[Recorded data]

┏━━

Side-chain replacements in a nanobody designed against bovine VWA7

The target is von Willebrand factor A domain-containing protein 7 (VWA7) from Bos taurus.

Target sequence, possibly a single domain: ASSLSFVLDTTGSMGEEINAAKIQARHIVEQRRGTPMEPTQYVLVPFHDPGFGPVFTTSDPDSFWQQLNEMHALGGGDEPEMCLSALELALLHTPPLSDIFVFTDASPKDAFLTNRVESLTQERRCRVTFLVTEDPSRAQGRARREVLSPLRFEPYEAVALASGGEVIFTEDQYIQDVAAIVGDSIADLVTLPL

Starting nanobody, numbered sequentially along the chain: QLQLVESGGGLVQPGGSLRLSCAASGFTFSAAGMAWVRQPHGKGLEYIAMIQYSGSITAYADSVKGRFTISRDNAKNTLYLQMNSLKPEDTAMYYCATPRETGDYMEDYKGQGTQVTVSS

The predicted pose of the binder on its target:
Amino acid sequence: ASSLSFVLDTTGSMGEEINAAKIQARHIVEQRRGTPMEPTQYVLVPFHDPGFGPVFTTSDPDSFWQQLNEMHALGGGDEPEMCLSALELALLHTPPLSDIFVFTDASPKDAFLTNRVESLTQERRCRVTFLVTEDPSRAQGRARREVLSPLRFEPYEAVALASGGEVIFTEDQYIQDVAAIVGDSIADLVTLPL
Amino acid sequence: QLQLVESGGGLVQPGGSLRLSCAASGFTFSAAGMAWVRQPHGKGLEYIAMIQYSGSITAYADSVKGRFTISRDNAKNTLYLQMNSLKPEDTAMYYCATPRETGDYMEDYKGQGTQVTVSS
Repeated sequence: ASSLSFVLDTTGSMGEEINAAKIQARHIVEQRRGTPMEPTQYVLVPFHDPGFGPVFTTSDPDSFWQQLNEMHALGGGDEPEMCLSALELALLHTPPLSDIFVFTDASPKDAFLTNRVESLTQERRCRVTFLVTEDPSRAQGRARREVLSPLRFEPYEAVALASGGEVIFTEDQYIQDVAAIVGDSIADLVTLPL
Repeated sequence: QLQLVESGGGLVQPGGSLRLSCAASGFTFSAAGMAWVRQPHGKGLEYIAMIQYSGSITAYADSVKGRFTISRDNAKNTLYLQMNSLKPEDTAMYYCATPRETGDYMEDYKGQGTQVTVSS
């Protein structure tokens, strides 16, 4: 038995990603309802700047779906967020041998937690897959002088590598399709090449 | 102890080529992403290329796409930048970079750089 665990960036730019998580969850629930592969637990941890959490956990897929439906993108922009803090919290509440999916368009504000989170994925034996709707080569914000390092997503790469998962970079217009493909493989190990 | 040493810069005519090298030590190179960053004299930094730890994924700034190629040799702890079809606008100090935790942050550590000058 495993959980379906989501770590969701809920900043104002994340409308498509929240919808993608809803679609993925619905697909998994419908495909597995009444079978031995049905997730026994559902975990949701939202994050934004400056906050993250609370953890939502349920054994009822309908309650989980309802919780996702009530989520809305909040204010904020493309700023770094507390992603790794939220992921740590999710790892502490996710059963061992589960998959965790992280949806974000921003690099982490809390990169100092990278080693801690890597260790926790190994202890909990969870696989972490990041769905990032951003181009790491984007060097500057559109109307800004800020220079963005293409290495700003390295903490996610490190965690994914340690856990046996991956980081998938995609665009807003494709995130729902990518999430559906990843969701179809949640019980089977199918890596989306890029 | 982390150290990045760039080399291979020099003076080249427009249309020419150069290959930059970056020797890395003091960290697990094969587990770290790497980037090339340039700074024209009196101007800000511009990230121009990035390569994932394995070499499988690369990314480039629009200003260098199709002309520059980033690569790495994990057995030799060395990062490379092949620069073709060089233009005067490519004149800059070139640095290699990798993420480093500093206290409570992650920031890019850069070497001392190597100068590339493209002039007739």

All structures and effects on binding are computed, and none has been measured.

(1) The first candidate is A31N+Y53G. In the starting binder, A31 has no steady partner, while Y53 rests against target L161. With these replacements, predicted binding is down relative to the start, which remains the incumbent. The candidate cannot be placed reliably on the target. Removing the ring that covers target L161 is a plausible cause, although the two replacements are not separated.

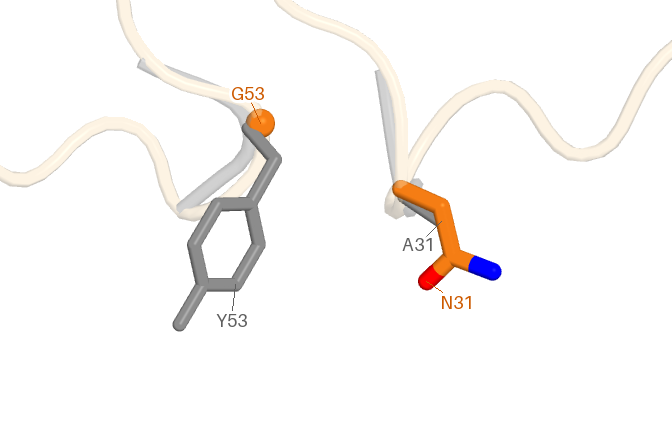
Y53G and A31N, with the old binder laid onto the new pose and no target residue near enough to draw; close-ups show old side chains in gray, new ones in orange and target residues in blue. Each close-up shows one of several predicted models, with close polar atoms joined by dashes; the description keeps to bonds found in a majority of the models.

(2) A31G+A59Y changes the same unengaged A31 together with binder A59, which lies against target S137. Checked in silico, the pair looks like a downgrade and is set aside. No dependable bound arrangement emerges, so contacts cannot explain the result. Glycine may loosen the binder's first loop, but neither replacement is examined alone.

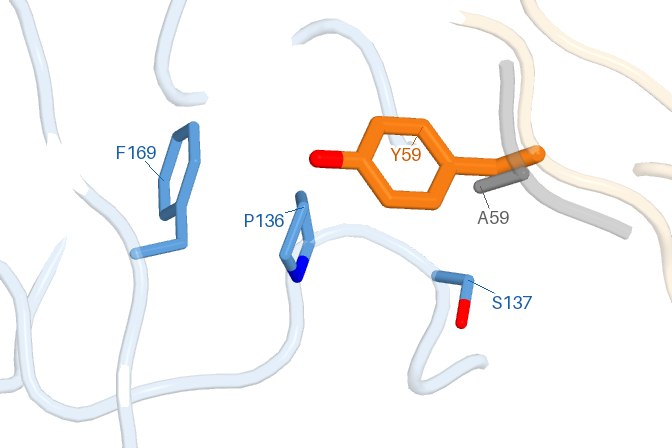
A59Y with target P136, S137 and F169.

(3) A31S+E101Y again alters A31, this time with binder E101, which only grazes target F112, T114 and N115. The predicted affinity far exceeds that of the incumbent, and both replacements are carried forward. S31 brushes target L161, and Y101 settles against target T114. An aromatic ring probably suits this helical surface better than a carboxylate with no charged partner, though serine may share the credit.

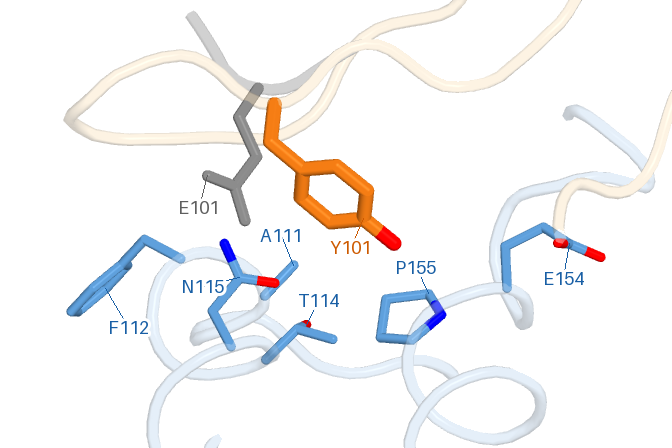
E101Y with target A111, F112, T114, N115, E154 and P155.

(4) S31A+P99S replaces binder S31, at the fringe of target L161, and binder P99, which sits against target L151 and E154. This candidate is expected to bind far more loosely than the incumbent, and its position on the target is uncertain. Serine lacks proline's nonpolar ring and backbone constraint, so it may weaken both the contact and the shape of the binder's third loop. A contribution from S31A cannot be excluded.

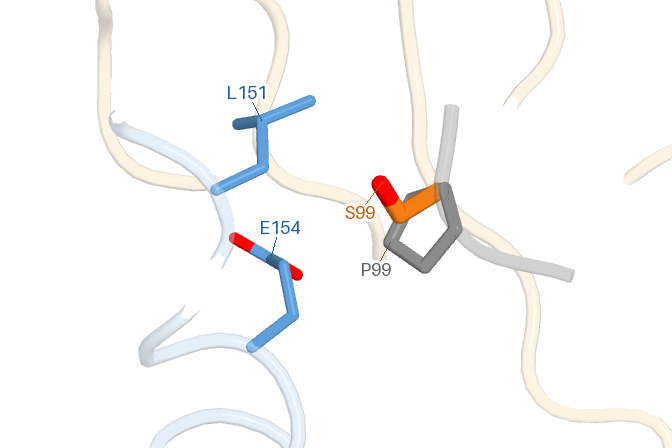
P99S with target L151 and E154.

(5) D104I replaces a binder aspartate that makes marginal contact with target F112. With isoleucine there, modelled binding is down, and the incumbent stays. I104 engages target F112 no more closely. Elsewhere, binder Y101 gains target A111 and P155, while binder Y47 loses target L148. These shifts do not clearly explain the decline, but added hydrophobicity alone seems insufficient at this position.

┗━━

Problem to work on:
The expected output is every entry, retyped exactly, with all pictures removed.

Response:
Side-chain replacements in a nanobody designed against bovine VWA7

The target is von Willebrand factor A domain-containing protein 7 (VWA7) from Bos taurus.

Target sequence, possibly a single domain: ASSLSFVLDTTGSMGEEINAAKIQARHIVEQRRGTPMEPTQYVLVPFHDPGFGPVFTTSDPDSFWQQLNEMHALGGGDEPEMCLSALELALLHTPPLSDIFVFTDASPKDAFLTNRVESLTQERRCRVTFLVTEDPSRAQGRARREVLSPLRFEPYEAVALASGGEVIFTEDQYIQDVAAIVGDSIADLVTLPL

Starting nanobody, numbered sequentially along the chain: QLQLVESGGGLVQPGGSLRLSCAASGFTFSAAGMAWVRQPHGKGLEYIAMIQYSGSITAYADSVKGRFTISRDNAKNTLYLQMNSLKPEDTAMYYCATPRETGDYMEDYKGQGTQVTVSS

The predicted pose of the binder on its target:
Amino acid sequence: ASSLSFVLDTTGSMGEEINAAKIQARHIVEQRRGTPMEPTQYVLVPFHDPGFGPVFTTSDPDSFWQQLNEMHALGGGDEPEMCLSALELALLHTPPLSDIFVFTDASPKDAFLTNRVESLTQERRCRVTFLVTEDPSRAQGRARREVLSPLRFEPYEAVALASGGEVIFTEDQYIQDVAAIVGDSIADLVTLPL
Amino acid sequence: QLQLVESGGGLVQPGGSLRLSCAASGFTFSAAGMAWVRQPHGKGLEYIAMIQYSGSITAYADSVKGRFTISRDNAKNTLYLQMNSLKPEDTAMYYCATPRETGDYMEDYKGQGTQVTVSS
Repeated sequence: ASSLSFVLDTTGSMGEEINAAKIQARHIVEQRRGTPMEPTQYVLVPFHDPGFGPVFTTSDPDSFWQQLNEMHALGGGDEPEMCLSALELALLHTPPLSDIFVFTDASPKDAFLTNRVESLTQERRCRVTFLVTEDPSRAQGRARREVLSPLRFEPYEAVALASGGEVIFTEDQYIQDVAAIVGDSIADLVTLPL
Repeated sequence: QLQLVESGGGLVQPGGSLRLSCAASGFTFSAAGMAWVRQPHGKGLEYIAMIQYSGSITAYADSVKGRFTISRDNAKNTLYLQMNSLKPEDTAMYYCATPRETGDYMEDYKGQGTQVTVSS
């Protein structure tokens, strides 16, 4: 038995990603309802700047779906967020041998937690897959002088590598399709090449 | 102890080529992403290329796409930048970079750089 665990960036730019998580969850629930592969637990941890959490956990897929439906993108922009803090919290509440999916368009504000989170994925034996709707080569914000390092997503790469998962970079217009493909493989190990 | 040493810069005519090298030590190179960053004299930094730890994924700034190629040799702890079809606008100090935790942050550590000058 495993959980379906989501770590969701809920900043104002994340409308498509929240919808993608809803679609993925619905697909998994419908495909597995009444079978031995049905997730026994559902975990949701939202994050934004400056906050993250609370953890939502349920054994009822309908309650989980309802919780996702009530989520809305909040204010904020493309700023770094507390992603790794939220992921740590999710790892502490996710059963061992589960998959965790992280949806974000921003690099982490809390990169100092990278080693801690890597260790926790190994202890909990969870696989972490990041769905990032951003181009790491984007060097500057559109109307800004800020220079963005293409290495700003390295903490996610490190965690994914340690856990046996991956980081998938995609665009807003494709995130729902990518999430559906990843969701179809949640019980089977199918890596989306890029 | 982390150290990045760039080399291979020099003076080249427009249309020419150069290959930059970056020797890395003091960290697990094969587990770290790497980037090339340039700074024209009196101007800000511009990230121009990035390569994932394995070499499988690369990314480039629009200003260098199709002309520059980033690569790495994990057995030799060395990062490379092949620069073709060089233009005067490519004149800059070139640095290699990798993420480093500093206290409570992650920031890019850069070497001392190597100068590339493209002039007739």

All structures and effects on binding are computed, and none has been measured.

(1) The first candidate is A31N+Y53G. In the starting binder, A31 has no steady partner, while Y53 rests against target L161. With these replacements, predicted binding is down relative to the start, which remains the incumbent. The candidate cannot be placed reliably on the target. Removing the ring that covers target L161 is a plausible cause, although the two replacements are not separated.

Y53G and A31N, with the old binder laid onto the new pose and no target residue near enough to draw; close-ups show old side chains in gray, new ones in orange and target residues in blue. Each close-up shows one of several predicted models, with close polar atoms joined by dashes; the description keeps to bonds found in a majority of the models.

(2) A31G+A59Y changes the same unengaged A31 together with binder A59, which lies against target S137. Checked in silico, the pair looks like a downgrade and is set aside. No dependable bound arrangement emerges, so contacts cannot explain the result. Glycine may loosen the binder's first loop, but neither replacement is examined alone.

A59Y with target P136, S137 and F169.

(3) A31S+E101Y again alters A31, this time with binder E101, which only grazes target F112, T114 and N115. The predicted affinity far exceeds that of the incumbent, and both replacements are carried forward. S31 brushes target L161, and Y101 settles against target T114. An aromatic ring probably suits this helical surface better than a carboxylate with no charged partner, though serine may share the credit.

E101Y with target A111, F112, T114, N115, E154 and P155.

(4) S31A+P99S replaces binder S31, at the fringe of target L161, and binder P99, which sits against target L151 and E154. This candidate is expected to bind far more loosely than the incumbent, and its position on the target is uncertain. Serine lacks proline's nonpolar ring and backbone constraint, so it may weaken both the contact and the shape of the binder's third loop. A contribution from S31A cannot be excluded.

P99S with target L151 and E154.

(5) D104I replaces a binder aspartate that makes marginal contact with target F112. With isoleucine there, modelled binding is down, and the incumbent stays. I104 engages target F112 no more closely. Elsewhere, binder Y101 gains target A111 and P155, while binder Y47 loses target L148. These shifts do not clearly explain the decline, but added hydrophobicity alone seems insufficient at this position.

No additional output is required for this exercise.